**Exercise details**
For the data below, transcribe the part that opens with the line containing "Variant 1. K26R" and closes with the line containing "K26R beside target", exactly and with no pictures.

(Records drawn from a dataset)

______

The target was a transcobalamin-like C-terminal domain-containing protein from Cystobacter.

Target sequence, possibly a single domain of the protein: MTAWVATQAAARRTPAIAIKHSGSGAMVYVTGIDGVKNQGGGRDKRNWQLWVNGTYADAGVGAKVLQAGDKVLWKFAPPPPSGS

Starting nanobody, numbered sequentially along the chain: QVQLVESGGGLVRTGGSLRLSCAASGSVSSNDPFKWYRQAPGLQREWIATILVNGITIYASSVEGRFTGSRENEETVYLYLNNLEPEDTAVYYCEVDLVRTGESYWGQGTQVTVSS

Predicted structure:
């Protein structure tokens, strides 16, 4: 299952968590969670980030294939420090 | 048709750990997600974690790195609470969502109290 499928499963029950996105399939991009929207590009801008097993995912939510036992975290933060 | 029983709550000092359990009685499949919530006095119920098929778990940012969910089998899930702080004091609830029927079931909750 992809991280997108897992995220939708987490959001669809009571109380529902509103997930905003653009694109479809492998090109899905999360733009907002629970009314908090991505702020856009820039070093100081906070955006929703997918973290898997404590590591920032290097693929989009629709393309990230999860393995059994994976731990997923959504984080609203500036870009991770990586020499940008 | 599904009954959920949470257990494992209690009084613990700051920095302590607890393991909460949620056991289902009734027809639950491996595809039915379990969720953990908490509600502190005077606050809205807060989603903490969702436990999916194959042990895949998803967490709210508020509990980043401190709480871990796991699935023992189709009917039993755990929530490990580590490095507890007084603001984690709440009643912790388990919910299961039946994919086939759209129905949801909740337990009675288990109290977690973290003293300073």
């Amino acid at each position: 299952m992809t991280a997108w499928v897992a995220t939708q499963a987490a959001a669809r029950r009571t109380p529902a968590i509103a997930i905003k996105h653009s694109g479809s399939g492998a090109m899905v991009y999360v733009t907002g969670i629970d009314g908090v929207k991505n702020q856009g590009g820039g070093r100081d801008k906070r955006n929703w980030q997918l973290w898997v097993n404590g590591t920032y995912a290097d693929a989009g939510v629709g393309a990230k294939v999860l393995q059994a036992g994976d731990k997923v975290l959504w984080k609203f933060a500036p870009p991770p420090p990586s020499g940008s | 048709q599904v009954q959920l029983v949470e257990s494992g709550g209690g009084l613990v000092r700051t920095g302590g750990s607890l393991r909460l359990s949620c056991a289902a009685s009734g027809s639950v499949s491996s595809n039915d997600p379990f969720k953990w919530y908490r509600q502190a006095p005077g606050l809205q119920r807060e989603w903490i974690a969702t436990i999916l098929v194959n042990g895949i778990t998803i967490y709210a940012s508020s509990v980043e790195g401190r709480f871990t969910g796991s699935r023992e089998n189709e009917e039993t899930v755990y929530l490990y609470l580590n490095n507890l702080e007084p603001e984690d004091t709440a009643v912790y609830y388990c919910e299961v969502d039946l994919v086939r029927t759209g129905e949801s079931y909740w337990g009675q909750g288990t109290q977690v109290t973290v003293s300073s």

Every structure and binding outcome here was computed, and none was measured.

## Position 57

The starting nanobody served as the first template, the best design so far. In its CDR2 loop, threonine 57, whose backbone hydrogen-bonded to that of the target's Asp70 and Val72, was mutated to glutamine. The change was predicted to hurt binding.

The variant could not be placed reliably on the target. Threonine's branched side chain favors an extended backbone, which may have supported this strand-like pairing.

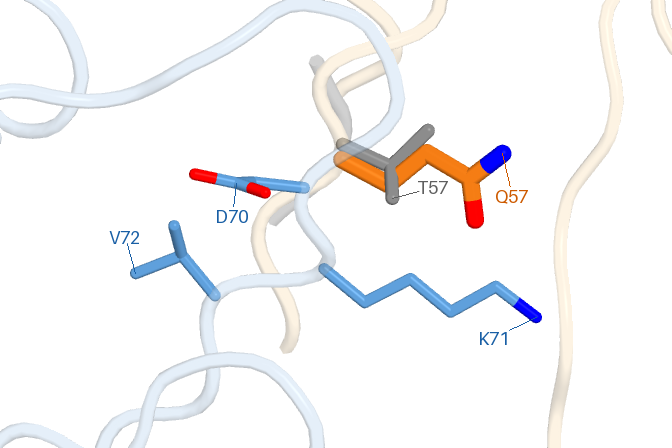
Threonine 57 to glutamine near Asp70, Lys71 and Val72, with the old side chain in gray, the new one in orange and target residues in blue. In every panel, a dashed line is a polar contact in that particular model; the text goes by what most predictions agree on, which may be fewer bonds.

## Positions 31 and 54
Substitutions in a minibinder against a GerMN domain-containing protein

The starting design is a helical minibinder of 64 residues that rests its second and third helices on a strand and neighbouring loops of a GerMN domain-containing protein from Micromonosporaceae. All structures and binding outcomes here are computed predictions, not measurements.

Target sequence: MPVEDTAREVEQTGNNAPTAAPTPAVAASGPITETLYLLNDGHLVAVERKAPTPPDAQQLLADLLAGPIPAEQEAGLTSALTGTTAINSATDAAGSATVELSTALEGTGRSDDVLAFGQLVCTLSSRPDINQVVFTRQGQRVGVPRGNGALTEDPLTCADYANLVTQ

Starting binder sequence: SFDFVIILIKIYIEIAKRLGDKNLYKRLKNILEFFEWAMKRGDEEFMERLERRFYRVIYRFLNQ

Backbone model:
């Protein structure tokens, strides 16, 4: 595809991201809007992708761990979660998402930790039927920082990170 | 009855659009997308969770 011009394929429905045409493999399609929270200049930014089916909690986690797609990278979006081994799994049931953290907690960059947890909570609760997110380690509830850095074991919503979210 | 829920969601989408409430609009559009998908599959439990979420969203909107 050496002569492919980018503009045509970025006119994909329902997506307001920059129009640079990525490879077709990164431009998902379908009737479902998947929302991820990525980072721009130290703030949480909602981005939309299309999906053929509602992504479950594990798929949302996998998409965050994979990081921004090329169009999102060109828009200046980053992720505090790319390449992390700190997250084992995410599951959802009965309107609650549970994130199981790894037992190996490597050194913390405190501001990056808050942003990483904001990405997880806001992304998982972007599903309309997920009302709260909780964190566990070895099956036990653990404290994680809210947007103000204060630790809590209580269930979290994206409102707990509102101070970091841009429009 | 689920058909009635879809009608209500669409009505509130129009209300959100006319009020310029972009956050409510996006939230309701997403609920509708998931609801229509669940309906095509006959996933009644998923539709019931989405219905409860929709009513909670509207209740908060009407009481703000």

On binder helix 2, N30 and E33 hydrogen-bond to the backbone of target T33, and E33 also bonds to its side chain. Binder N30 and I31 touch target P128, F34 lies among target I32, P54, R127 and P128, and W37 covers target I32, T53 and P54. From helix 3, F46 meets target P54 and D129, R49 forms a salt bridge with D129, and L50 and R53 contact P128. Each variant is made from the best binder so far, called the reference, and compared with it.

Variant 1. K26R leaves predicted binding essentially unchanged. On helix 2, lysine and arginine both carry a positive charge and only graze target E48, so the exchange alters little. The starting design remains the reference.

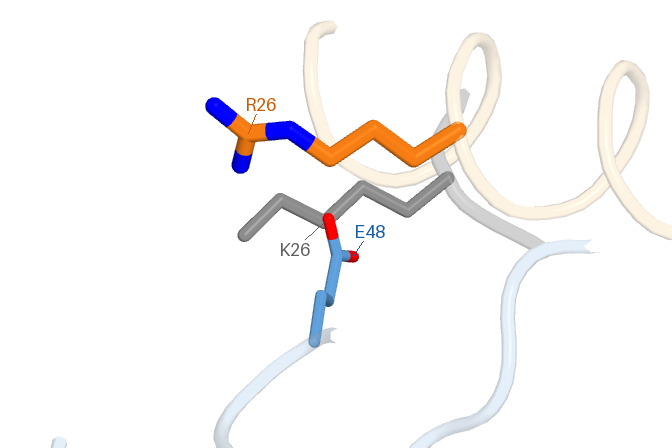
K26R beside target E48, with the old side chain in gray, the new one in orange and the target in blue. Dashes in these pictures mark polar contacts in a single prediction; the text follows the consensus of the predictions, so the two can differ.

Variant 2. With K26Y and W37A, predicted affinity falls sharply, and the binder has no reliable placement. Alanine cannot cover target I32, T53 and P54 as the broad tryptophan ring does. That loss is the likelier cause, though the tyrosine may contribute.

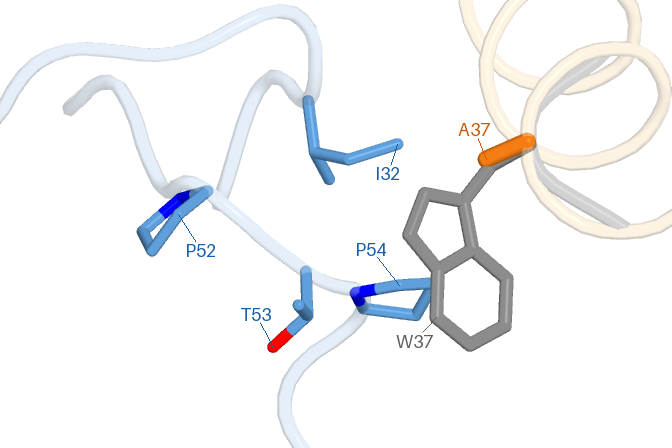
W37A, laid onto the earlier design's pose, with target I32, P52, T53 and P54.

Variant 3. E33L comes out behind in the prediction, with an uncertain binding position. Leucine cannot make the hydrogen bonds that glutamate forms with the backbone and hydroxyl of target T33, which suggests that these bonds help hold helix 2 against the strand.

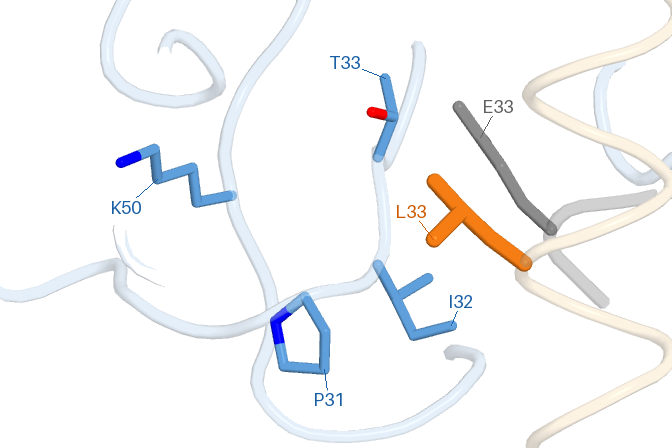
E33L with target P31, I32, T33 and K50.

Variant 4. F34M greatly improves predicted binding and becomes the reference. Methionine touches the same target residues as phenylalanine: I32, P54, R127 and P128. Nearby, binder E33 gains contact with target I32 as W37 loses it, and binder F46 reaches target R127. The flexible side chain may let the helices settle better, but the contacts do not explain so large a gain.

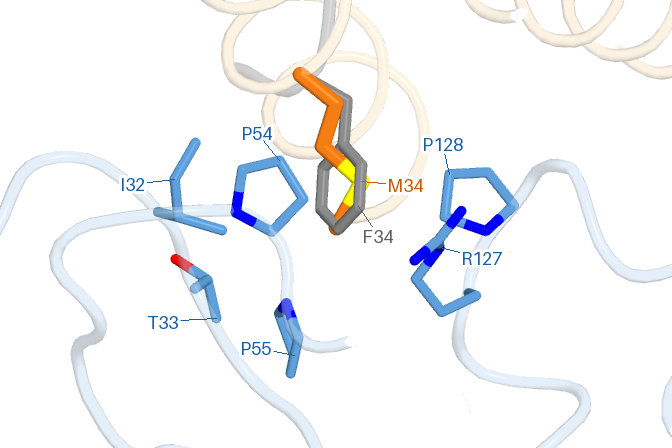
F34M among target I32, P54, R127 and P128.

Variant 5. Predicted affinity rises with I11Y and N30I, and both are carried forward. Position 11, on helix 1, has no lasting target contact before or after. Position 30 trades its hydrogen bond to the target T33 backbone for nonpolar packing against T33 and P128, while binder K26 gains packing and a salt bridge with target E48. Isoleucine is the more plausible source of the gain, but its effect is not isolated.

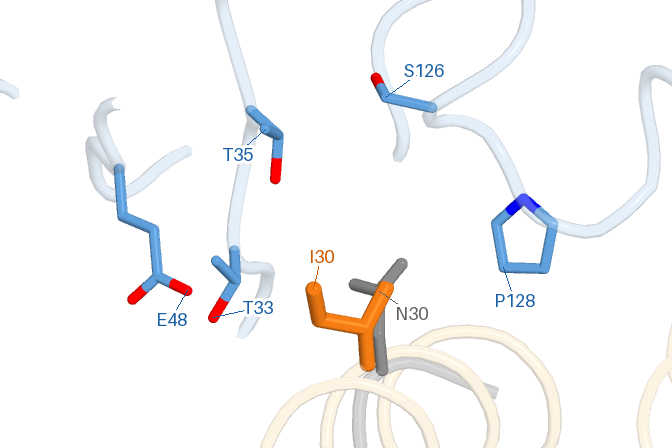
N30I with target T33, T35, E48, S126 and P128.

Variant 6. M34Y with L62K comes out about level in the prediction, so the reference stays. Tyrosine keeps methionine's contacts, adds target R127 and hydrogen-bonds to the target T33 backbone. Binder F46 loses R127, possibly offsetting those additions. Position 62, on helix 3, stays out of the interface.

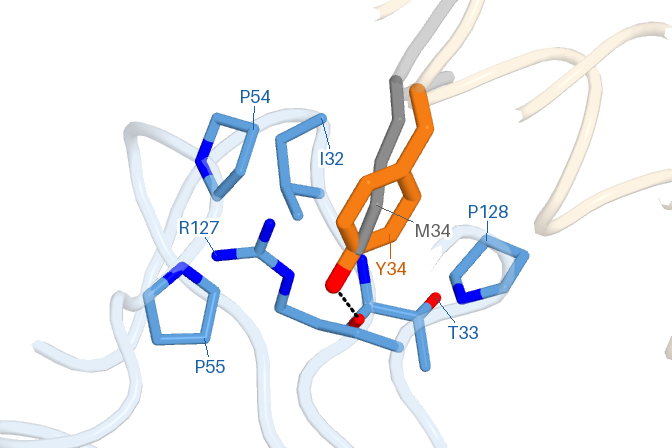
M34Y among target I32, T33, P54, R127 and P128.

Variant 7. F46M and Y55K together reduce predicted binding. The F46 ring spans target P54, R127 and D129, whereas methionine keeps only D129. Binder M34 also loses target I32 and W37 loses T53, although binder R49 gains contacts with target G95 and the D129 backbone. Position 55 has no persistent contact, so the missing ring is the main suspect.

______

**Written solution**
Variant 1. K26R leaves predicted binding essentially unchanged. On helix 2, lysine and arginine both carry a positive charge and only graze target E48, so the exchange alters little. The starting design remains the reference.

K26R beside target E48, with the old side chain in gray, the new one in orange and the target in blue. Dashes in these pictures mark polar contacts in a single prediction; the text follows the consensus of the predictions, so the two can differ.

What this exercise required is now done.